If your mind is the car, and your body is the surroundings, the question becomes whether your mind is truly in your body. A phrase people often use is "you are a million miles away". How accurate this is. When you are not alive in the present moment, your mind leaves your body. You live in a true out of body experience. The mind escapes from the body and tries to live in its own world, in samsara, maya, an illusory world. The goal of mindfulness, the goal of Zen Buddhism, is to bring together your mind and your body. We do this by slowing down, and looking deeply.

When the car is going so fast the driver no longer sees what is around him, what happens to the car? Likewise when your mind is preoccupied with tomorrow, what happens to today? What would we do if the orange tree didn't bear any fruit because it was too busy worrying about whether next year's summer will be warm enough? What would we do if the sun stopped burning because it was worrying about whether it will exist billions of years from now?

The mind is a powerful instrument, but like everything it is an interdependent component. It depends on your body as much as your body depends on your mind. When your mind thinks it is a separate, individual object and it tries to leave the body, then neither can exist. A speeding car certainly doesn't stay on the freeway for long.

Having angry thoughts is natural. One shouldn't suppress angry thoughts. But mindfulness can transform how your mind responds to anger. If you let anger consume you, your mind will be a million miles away. All that would be left is a run-away car with no driver that can cause so much damage. Being mindful when you are angry lets you acknowledge the anger objectively, without affecting what drives your actions. The car moves on slowly and gracefully and the anger, because it is now seen as empty and impermanent, dissipates and passes by. This is an example of how mindfulness transforms suffering.

To live is to touch reality. The mind must be in contact with the body, the body must be in contact with its environment. Everything interconnects in harmony. When we try to separate, when we view things as separate, we are delusional and we ignore the harmony, thinking we can create something better ourselves in our mind. Erroneously we accept our thoughts as though they are reality when they are nothing but a fictitious, fake reality. The true reality is out there, not in your mind.

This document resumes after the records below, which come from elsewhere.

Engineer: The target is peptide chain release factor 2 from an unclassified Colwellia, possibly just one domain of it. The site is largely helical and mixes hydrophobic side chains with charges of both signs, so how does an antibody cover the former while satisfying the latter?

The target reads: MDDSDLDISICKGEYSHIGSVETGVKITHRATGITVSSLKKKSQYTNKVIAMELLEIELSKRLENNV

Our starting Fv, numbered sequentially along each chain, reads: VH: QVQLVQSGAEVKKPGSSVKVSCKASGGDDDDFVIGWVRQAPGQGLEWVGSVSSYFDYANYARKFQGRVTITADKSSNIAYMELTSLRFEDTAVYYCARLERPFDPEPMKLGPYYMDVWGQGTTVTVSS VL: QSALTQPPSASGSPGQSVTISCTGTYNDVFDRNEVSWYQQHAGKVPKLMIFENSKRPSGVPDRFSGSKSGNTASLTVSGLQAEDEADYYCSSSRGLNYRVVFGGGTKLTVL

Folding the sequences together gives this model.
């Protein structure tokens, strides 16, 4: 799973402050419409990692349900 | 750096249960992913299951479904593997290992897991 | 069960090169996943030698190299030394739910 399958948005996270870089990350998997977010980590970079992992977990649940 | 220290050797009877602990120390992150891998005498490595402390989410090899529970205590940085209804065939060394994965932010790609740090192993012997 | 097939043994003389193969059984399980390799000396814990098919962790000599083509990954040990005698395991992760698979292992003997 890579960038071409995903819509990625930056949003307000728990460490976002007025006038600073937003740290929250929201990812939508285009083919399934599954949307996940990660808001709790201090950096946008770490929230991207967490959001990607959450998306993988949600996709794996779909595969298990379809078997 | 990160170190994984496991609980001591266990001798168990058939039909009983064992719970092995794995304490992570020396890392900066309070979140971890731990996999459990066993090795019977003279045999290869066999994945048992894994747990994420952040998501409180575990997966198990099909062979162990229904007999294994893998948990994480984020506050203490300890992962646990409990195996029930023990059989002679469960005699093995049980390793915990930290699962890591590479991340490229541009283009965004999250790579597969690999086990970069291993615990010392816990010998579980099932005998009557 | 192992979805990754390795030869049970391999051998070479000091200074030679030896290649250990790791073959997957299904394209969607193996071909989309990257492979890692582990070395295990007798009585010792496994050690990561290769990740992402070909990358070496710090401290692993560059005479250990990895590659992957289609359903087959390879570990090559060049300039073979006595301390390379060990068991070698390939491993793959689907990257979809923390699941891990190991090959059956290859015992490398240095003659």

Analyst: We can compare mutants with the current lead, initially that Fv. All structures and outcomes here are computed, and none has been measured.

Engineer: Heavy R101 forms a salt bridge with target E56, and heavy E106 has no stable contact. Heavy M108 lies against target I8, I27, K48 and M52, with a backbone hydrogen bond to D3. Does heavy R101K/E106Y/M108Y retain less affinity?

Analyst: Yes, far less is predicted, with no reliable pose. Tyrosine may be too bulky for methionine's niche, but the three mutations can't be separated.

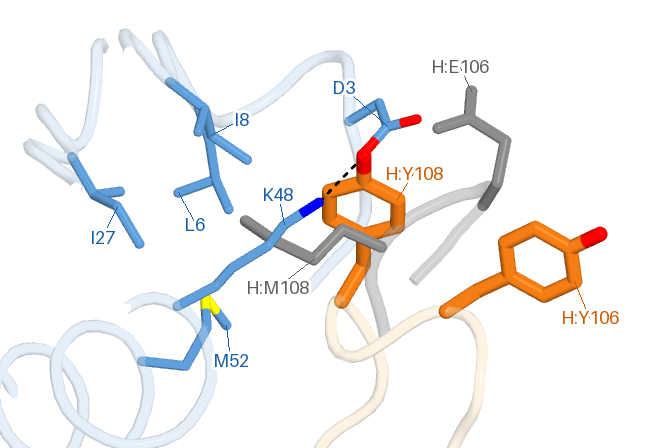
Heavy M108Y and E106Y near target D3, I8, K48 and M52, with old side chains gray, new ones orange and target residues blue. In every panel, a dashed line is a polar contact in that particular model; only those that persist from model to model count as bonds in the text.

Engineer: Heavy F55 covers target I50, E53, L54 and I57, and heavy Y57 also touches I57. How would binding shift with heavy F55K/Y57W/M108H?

As a illusory separate thing the mind is vulnerable, the separateness must eventually end, it possesses and loses, it lives in a world of pain and sorrow. But when the mind joins with the body, when the body joins with the environment, then there can be no vulnerability. There is no loss because all is one. Living mindfully is living in peace, living in nirvana, in the pure land.

Putting this in perspective shows me just how important it is to live mindfully. I may walk a little slower. I may drive a little slower. I may move a little more gracefully. I may speak fewer words. I may stop more often to soak up the beauty in which I am immersed. But each step I take is a step I take in heaven, on this beautiful path for all of eternity.